Stables, a digital currency exchange and orchestration platform, has entered a strategic partnership with liquidity infrastructure provider Mansa to address the critical infrastructure gap in Asia's stablecoin market. The collaboration, announced on April 15, 2026, aims to provide on-demand liquidity and compliance-first infrastructure for fiat-to-USDT payment corridors across the region.
Asia is the dominant force in global stablecoin flows, accounting for approximately 60% of the total volume, which translates to about $245 billion in payments sent from the region. Despite this massive demand, only an estimated 1% of local banks support stablecoin rails, creating severe fragmentation and liquidity challenges across the roughly 150 local currencies in the market.
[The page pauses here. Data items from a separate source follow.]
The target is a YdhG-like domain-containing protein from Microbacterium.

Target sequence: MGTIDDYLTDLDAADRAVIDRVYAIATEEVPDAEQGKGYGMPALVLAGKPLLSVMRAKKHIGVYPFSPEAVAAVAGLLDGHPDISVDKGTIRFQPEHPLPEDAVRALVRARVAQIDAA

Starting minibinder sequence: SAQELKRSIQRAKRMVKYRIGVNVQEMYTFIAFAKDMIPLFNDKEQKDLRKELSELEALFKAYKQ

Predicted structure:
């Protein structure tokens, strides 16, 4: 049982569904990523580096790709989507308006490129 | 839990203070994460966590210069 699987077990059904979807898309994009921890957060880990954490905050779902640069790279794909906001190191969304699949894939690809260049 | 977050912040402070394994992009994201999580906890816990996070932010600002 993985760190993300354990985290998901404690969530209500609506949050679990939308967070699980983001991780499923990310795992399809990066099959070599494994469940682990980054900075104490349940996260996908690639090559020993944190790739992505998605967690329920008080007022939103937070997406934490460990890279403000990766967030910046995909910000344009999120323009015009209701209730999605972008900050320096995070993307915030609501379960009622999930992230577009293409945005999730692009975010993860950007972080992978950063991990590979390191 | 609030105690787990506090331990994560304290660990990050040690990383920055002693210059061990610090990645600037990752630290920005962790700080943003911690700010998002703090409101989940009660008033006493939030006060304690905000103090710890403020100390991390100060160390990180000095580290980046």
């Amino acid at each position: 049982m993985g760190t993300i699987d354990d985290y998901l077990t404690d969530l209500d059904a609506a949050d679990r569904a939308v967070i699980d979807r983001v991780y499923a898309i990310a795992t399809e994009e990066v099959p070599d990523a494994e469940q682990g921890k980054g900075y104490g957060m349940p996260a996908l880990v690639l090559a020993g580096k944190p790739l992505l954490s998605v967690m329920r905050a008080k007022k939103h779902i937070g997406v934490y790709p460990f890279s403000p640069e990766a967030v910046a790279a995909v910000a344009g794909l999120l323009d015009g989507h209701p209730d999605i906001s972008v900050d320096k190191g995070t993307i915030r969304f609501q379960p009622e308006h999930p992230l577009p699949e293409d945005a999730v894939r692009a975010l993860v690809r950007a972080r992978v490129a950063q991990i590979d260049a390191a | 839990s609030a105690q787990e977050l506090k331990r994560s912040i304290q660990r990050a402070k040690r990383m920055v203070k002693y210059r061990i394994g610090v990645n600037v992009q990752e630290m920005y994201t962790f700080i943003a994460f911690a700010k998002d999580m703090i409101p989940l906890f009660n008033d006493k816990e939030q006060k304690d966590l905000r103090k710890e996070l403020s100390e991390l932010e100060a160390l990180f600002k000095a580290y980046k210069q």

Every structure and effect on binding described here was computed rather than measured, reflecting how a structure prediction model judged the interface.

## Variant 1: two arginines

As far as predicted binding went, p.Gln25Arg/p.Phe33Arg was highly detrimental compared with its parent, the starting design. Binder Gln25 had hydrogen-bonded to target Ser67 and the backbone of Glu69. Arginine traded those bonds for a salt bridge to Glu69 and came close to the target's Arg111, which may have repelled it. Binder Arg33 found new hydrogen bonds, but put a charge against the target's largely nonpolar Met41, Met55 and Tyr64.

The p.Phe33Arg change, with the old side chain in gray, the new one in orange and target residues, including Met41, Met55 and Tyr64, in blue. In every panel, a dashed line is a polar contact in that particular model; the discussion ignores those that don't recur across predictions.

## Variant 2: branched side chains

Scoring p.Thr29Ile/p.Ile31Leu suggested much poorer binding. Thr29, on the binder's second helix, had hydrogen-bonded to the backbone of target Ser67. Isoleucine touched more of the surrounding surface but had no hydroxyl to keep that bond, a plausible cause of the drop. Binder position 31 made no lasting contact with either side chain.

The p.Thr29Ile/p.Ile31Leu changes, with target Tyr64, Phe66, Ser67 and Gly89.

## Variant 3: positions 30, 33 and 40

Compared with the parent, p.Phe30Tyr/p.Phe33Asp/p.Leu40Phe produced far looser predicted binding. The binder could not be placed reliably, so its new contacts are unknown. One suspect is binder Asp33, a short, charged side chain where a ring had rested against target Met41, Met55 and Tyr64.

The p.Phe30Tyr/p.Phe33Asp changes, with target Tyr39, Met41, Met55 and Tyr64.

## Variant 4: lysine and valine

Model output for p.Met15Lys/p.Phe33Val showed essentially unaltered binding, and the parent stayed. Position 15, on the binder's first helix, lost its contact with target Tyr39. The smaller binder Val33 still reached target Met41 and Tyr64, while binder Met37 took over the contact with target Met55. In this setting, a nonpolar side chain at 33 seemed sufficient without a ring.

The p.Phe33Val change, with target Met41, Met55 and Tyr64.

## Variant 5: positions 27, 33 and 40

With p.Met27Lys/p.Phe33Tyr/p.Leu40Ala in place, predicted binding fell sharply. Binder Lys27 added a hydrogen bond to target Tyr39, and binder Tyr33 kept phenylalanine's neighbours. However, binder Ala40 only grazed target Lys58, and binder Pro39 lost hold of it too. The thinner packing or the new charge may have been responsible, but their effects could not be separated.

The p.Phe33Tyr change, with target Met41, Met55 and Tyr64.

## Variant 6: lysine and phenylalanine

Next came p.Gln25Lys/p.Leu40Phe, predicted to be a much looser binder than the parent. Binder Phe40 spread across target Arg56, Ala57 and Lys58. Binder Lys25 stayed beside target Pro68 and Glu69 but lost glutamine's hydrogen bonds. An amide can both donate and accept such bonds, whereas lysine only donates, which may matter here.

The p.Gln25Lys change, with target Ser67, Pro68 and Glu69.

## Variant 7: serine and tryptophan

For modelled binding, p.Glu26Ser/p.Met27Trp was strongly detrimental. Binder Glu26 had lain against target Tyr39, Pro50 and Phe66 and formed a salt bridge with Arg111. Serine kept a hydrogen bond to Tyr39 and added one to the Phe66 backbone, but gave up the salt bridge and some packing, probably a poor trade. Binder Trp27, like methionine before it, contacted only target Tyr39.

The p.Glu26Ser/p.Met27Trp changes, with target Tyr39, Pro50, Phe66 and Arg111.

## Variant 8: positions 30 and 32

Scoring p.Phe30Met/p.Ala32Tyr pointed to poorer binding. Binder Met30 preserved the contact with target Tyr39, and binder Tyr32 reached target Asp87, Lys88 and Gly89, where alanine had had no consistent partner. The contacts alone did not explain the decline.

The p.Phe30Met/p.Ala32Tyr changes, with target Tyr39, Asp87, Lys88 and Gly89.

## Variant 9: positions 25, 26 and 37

Stables positions itself as an API-first orchestration layer, integrating compliance, banking access, and stablecoin conversion into a single interface for fintechs. The company reports processing over $1.5 billion in annualized payment volume and holds regulatory licenses in Australia, Europe, and Canada as a digital currency exchange, virtual asset service provider (VASP), and money-services business. Its services include identity verification, sanctions screening, and travel-rule compliance.
Mansa's role is to supply the "settlement-time liquidity infrastructure." The company will inject short-term capital to ensure Stables' on-ramps and off-ramps remain operational during market volatility, replacing static prefunding models with on-demand, stablecoin-backed credit. Since its launch in August 2024, Mansa has processed $394 million across more than 40 currency corridors.
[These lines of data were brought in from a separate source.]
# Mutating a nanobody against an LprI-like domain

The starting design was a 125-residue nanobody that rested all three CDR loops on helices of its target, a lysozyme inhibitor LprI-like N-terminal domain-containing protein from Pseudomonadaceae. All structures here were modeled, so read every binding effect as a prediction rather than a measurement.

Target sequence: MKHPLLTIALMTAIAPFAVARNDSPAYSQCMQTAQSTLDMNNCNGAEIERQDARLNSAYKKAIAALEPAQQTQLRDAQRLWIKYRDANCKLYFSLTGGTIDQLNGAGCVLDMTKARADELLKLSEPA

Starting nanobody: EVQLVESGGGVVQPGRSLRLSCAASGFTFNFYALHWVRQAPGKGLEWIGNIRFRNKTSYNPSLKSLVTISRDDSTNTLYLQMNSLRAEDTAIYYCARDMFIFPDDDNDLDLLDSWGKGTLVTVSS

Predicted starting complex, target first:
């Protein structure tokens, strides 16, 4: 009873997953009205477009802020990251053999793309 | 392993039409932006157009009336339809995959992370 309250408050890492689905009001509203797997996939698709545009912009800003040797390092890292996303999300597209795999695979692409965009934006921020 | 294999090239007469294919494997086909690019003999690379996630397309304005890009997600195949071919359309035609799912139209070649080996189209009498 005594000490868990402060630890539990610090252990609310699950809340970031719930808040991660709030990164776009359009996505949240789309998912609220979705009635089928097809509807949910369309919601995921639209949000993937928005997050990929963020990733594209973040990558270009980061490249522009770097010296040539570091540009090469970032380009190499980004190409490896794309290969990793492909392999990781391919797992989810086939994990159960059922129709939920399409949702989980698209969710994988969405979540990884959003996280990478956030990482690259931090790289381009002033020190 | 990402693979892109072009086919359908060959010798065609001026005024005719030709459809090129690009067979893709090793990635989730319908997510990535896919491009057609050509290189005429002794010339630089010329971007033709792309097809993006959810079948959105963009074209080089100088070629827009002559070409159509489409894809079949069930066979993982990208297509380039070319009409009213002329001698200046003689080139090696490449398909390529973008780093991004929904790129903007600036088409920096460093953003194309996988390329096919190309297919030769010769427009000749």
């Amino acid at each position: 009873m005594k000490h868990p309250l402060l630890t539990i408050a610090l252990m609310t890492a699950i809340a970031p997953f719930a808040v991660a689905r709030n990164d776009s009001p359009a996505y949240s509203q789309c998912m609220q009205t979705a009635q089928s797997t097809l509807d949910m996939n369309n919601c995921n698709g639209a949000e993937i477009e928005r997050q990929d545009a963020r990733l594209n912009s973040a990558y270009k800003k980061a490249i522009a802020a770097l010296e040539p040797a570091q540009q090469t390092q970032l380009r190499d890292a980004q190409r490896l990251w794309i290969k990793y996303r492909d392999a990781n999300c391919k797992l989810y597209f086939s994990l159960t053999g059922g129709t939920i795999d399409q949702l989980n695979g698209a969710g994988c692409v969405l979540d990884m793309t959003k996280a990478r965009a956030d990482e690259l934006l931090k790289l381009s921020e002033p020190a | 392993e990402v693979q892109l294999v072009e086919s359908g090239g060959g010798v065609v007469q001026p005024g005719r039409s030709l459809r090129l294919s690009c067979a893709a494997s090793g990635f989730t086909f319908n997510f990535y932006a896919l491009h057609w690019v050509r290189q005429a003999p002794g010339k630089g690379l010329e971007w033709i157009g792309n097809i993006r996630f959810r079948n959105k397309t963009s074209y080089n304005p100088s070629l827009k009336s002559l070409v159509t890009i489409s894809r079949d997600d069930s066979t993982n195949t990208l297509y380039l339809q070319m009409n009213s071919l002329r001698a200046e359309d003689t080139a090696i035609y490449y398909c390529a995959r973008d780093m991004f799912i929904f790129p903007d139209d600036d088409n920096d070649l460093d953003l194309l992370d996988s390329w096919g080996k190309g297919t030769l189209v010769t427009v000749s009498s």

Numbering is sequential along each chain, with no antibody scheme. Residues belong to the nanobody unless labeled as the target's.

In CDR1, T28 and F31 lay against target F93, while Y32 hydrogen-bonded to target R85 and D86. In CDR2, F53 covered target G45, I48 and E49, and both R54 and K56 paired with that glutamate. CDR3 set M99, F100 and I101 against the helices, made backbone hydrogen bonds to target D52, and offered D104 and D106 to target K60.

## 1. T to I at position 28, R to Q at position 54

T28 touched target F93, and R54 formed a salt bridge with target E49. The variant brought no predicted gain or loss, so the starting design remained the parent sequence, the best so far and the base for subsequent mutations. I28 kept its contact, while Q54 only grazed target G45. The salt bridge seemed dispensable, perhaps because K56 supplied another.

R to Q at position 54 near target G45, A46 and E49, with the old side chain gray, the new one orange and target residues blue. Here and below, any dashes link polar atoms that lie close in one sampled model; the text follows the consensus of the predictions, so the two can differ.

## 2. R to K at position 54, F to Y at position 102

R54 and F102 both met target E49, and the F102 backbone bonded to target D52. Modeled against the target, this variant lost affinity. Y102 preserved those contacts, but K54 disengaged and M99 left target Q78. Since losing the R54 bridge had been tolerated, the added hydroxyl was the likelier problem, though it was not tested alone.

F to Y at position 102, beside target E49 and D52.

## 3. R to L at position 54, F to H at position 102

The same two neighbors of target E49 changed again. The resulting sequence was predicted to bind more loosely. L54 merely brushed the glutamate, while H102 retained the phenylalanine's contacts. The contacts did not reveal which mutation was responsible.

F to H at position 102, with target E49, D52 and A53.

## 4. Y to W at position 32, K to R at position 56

"Stables has built exactly what Asia’s stablecoin market has been missing – a compliance-first API that works across 150 currencies," said Mouloukou Sanoh, co-founder and CEO of Mansa. He added that as institutions shift to stablecoin payments, "that kind of infrastructure becomes essential" and highlighted Mansa's role as "the liquidity behind it – making sure the capital is there when the volume shows up."
The partnership reflects a broader trend in payment infrastructure toward modular, specialist stacks. Stables' stated ambition is to become "the primary orchestration layer" for the USDT ecosystem in Asia, expanding its corridor network for fintechs and digital banks. The tie-up is designed to close the gap between tokenized dollars and real-economy payments by combining regulated rails with deep liquidity.